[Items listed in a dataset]
__________________________________________________
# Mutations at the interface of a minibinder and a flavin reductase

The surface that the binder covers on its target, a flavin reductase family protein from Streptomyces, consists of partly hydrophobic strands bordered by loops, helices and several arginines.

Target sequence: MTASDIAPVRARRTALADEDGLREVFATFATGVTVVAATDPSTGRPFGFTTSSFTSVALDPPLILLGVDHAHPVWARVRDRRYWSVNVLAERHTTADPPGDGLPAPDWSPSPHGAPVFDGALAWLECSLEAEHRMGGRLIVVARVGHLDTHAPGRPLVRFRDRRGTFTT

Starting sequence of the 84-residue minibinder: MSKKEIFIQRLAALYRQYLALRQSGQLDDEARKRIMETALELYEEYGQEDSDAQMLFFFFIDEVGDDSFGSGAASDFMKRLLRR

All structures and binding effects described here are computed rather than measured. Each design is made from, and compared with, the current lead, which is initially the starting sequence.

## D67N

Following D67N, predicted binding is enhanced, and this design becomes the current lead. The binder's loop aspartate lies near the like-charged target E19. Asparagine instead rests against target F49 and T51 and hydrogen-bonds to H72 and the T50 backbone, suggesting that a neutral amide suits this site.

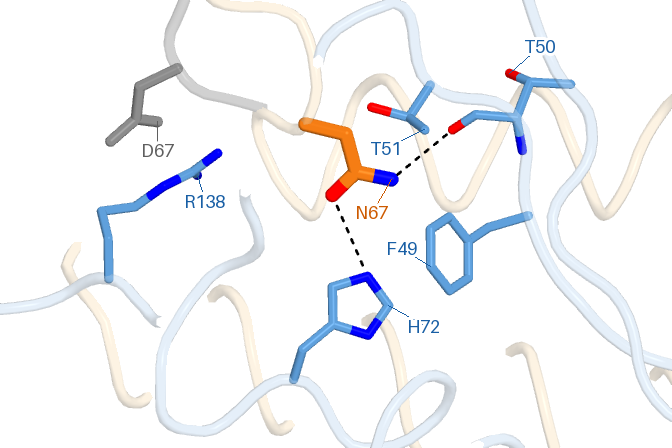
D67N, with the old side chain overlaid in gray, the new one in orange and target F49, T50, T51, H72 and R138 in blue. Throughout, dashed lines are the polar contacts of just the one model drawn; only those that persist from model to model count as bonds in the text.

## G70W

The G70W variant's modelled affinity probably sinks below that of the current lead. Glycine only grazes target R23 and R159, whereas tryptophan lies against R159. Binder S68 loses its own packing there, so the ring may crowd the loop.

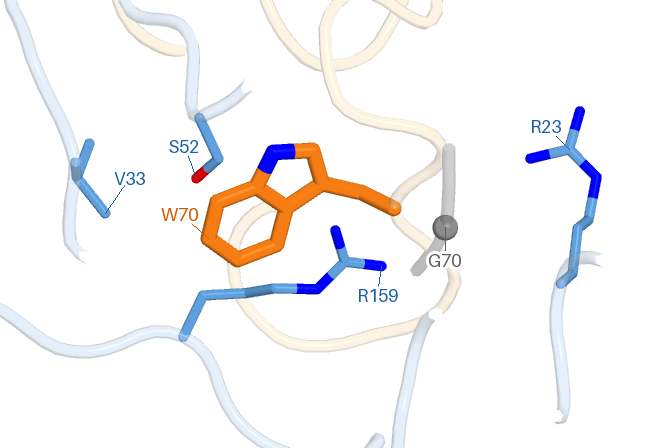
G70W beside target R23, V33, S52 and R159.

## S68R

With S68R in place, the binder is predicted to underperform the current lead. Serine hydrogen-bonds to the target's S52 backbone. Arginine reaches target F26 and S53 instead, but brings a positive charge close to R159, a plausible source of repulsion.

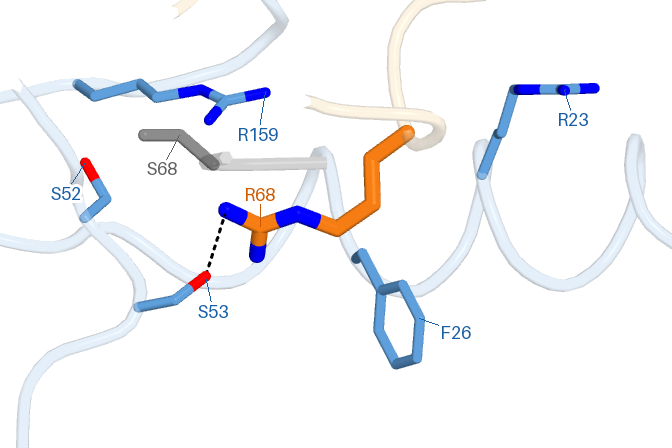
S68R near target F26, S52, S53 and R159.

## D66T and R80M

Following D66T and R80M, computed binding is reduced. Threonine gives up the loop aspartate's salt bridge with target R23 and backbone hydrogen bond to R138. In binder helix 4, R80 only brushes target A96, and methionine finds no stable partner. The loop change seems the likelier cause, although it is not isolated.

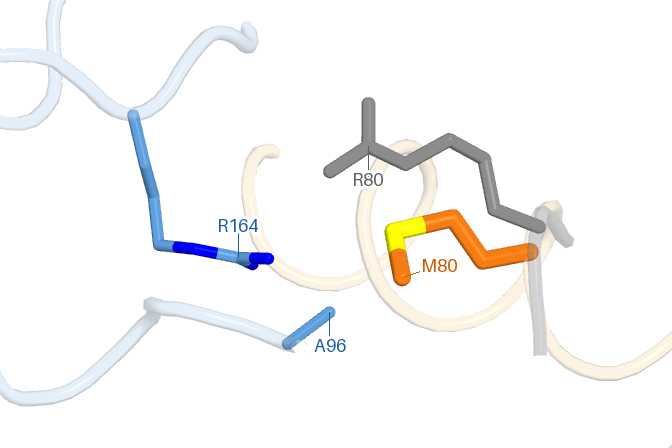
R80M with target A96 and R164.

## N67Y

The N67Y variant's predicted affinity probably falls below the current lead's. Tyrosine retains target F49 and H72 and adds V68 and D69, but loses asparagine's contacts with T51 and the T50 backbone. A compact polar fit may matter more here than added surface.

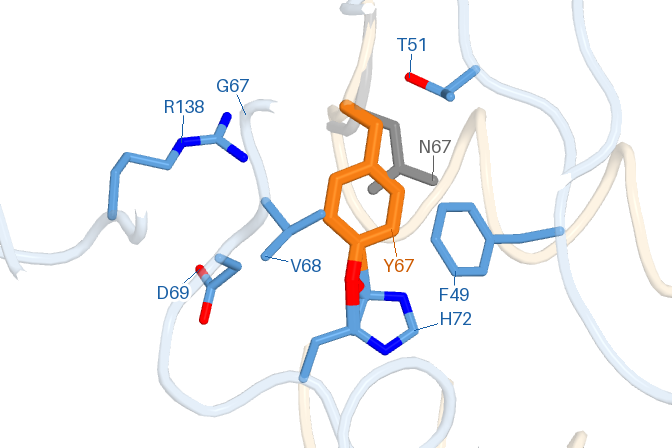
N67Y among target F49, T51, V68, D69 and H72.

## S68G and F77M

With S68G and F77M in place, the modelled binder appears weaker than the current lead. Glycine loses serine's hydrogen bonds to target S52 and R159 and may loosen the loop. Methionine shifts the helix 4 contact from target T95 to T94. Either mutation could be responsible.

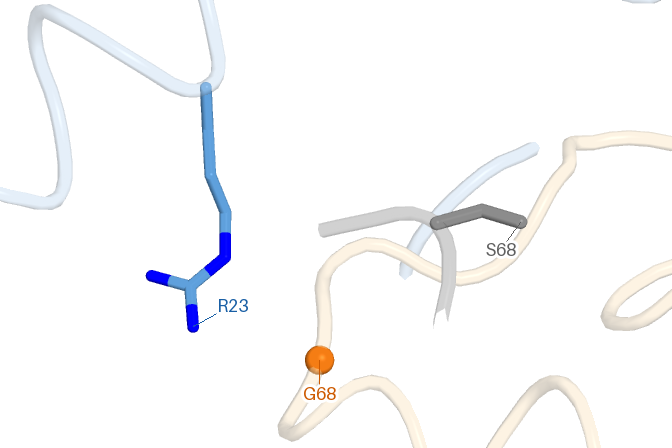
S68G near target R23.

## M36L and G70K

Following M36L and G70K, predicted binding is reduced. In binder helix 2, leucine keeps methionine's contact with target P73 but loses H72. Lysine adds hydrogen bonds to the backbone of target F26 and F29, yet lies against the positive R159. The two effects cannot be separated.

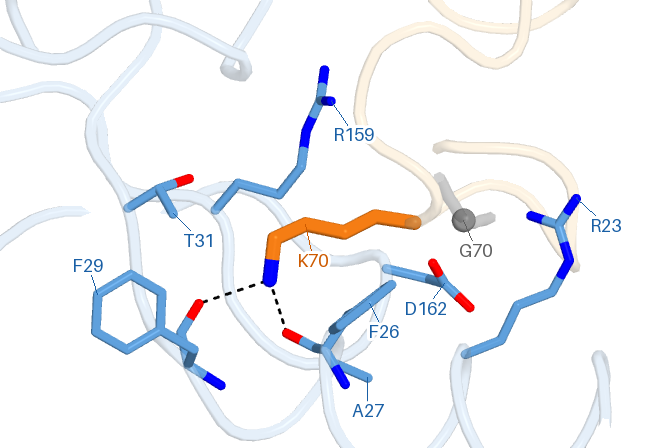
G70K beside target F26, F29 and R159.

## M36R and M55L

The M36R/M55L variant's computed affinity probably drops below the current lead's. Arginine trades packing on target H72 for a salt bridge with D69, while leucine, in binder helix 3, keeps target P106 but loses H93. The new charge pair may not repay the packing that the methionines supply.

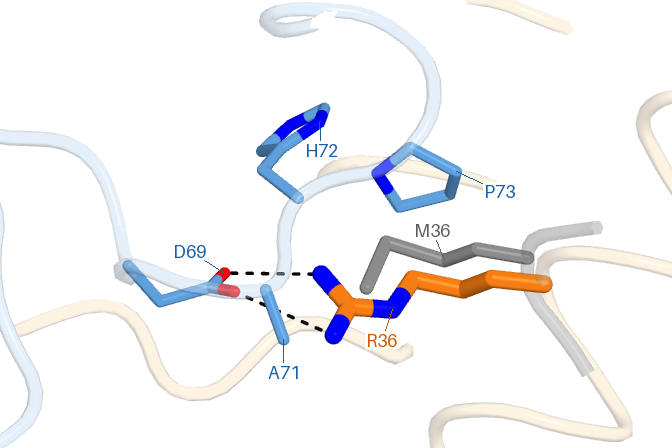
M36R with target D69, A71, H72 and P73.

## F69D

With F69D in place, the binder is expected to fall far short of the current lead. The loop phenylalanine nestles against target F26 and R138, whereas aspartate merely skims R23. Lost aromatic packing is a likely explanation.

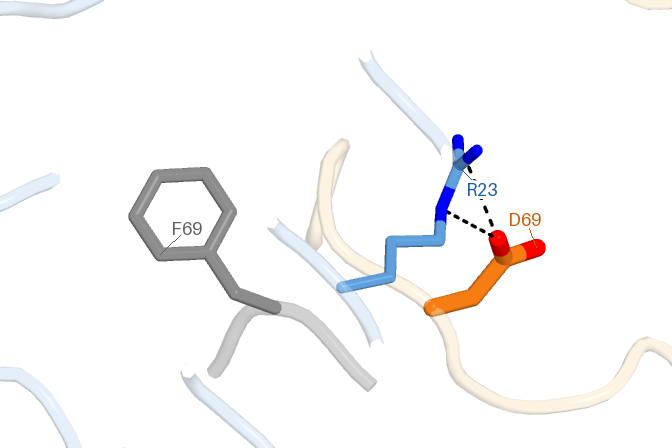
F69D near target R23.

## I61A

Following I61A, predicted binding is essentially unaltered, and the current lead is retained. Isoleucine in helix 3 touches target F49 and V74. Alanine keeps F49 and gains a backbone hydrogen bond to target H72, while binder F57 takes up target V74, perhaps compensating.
__________________________________________________
**Your objective**
Lines holding the string "surface" must be copied out of the entries above.

**Exercise response**
The surface that the binder covers on its target, a flavin reductase family protein from Streptomyces, consists of partly hydrophobic strands bordered by loops, helices and several arginines.
The N67Y variant's predicted affinity probably falls below the current lead's. Tyrosine retains target F49 and H72 and adds V68 and D69, but loses asparagine's contacts with T51 and the T50 backbone. A compact polar fit may matter more here than added surface.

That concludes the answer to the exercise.